Марк Сергеевич Харитонов
Возвращение ниоткуда
1. Голоса в пустоте
…Так во сне осознаешь, что это сон, но тревога и тоска от знания не уменьшаются.
Чувство, будто несешься, не ощущая ветра движения — в бесплотной пустоте без верха и низа, без ориентиров по сторонам.
«Кто их просил? Я их об этом просил? Я их просил меня вытаскивать?»
«Вы о чем?»
«А вы еще не поняли?»
Нет, не осознаешь, но догадываешься — или надеешься. Внятные, не громкие и не тихие голоса звучат внутри тебя и одновременно обособленно.
«Вы еще не поняли? Вы не поняли, где мы и что с нами?»
«Не знаю… Я перестал понимать… не помню. Мозги как засветило… добела».
«Ничего, поймете. Вспомните. Но какие сволочи, а? Кто их уполномочил? Что же я, не имею права распорядиться даже этим? И никаких следов. Посмотрите на меня. Вот здесь. Видите что-нибудь? Ни следов, ни остатков боли».
Движение в неподвижности. Выявляются, слабеют пятна… так приходишь в себя после наркоза.

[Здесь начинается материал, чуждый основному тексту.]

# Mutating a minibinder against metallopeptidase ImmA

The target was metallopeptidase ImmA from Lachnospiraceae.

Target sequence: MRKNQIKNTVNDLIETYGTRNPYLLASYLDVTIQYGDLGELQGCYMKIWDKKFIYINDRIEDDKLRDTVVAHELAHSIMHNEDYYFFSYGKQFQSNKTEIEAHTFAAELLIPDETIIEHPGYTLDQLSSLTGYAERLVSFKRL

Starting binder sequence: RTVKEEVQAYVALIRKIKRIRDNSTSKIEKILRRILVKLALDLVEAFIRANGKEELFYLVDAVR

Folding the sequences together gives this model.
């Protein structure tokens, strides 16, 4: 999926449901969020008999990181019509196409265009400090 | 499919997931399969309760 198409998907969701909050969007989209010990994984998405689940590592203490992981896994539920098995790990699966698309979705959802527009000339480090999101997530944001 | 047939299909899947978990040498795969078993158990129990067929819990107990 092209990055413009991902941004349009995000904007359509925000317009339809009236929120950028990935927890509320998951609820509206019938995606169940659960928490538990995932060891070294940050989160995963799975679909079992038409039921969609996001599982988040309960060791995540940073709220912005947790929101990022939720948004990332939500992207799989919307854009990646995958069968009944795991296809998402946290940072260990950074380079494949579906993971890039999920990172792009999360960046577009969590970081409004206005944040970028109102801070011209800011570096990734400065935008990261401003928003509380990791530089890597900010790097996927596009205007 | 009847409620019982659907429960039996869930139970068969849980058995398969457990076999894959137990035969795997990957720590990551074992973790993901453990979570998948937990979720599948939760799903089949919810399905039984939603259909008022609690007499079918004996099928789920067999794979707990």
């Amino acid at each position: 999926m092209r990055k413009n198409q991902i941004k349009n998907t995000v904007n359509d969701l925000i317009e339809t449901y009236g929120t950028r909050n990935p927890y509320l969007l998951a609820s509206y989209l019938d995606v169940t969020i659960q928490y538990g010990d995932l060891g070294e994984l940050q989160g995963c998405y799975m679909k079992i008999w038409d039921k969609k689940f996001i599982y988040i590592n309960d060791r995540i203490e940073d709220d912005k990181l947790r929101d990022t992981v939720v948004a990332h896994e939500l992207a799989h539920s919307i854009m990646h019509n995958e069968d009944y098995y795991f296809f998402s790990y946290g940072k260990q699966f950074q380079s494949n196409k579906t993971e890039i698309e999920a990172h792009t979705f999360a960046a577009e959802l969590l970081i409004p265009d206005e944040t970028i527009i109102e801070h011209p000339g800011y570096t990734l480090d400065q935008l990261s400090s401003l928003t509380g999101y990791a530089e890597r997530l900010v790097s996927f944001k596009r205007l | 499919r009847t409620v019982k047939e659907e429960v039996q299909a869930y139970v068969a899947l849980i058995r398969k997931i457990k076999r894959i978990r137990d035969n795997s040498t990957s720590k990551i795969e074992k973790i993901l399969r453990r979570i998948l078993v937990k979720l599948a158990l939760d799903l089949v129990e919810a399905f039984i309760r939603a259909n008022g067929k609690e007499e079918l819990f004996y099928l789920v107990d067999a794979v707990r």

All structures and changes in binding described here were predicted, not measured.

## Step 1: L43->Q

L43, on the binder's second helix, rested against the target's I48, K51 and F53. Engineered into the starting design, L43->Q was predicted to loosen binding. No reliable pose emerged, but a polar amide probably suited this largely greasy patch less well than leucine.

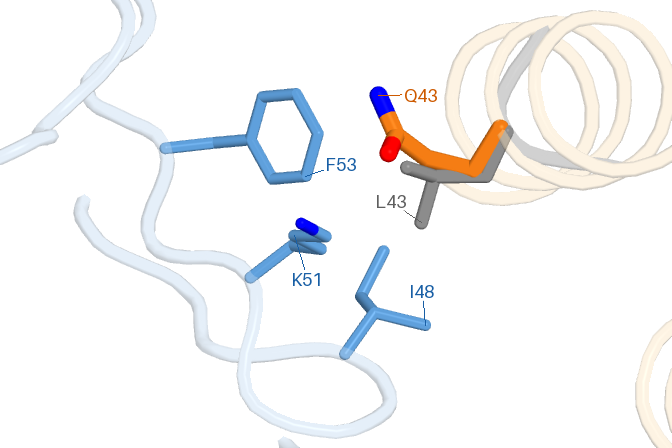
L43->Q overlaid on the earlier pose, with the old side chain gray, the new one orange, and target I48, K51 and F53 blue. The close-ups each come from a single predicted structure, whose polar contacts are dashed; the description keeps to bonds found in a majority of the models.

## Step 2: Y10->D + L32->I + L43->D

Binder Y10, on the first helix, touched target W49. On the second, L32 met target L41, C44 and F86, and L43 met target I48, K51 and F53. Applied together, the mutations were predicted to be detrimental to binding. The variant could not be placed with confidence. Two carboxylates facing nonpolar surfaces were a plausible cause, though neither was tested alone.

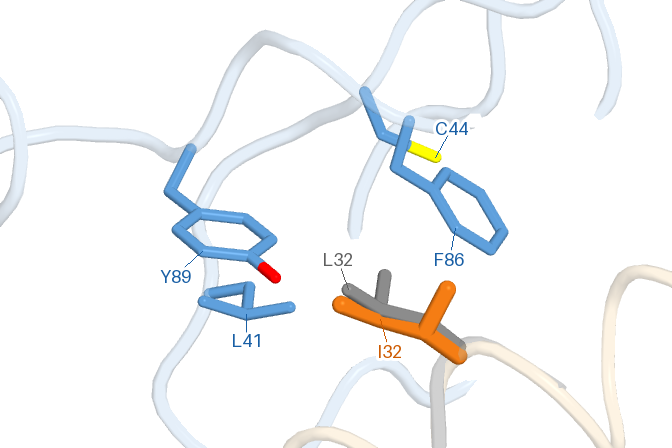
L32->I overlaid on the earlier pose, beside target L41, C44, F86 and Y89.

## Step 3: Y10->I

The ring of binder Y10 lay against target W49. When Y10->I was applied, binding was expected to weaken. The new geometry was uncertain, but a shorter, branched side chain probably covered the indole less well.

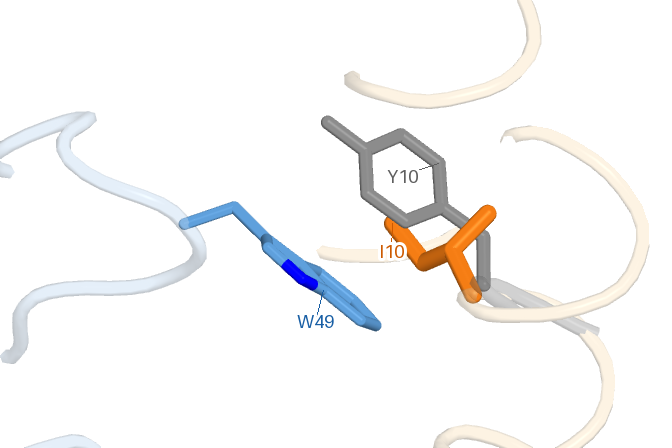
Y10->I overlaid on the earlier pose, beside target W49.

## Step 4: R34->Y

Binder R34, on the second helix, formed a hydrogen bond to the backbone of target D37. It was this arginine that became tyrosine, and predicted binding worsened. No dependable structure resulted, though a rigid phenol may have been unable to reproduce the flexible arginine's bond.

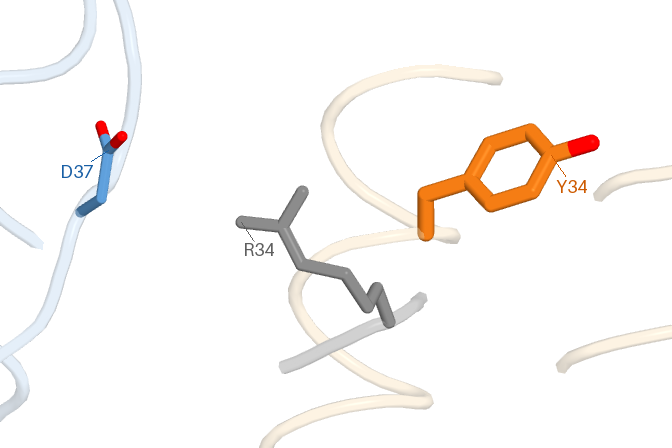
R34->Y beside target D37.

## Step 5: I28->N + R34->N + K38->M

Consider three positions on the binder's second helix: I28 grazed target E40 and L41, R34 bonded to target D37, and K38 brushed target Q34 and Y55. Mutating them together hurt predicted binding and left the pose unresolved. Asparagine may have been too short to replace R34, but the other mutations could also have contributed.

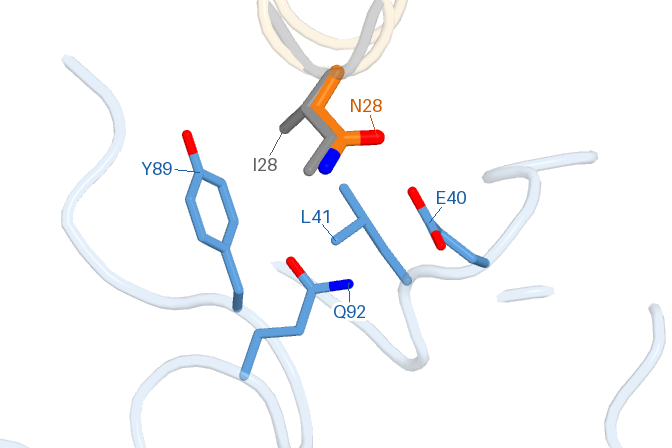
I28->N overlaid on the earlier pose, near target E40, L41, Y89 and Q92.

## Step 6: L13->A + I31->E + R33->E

Открыты у меня глаза или закрыты?. . Я как будто уже это однажды читал или сам сочинил: историю о клинике для не до конца состоявшихся покойников, самоубийц, жертв несчастного случая, возвращенных из-за черты, но изъятых навсегда из общей жизни, перенесенных в непонятное пространство, как бы по ту ее сторону, с памятью о чем-то предельно важном, чего уже не рассказать оставшимся на их языке. Фантастическое изобретение, загадочный приют, медицинский или какой-то еще эксперимент. Попытка проникнуть в смысл, недоступный для повседневного живого ума, потрясенность и еще не осмысленный сдвиг. Чувство нового понимания и нового бессилия: ничего уже не изменить, и не объяснить того, что тебе на миг вроде бы открылось, даже если удастся найти слова — голос никуда не пробьется.Это уже со мной было. Попытка вспомнить.
«Но нельзя же так. Есть тут кто-нибудь? Какой-нибудь персонал? Эй!»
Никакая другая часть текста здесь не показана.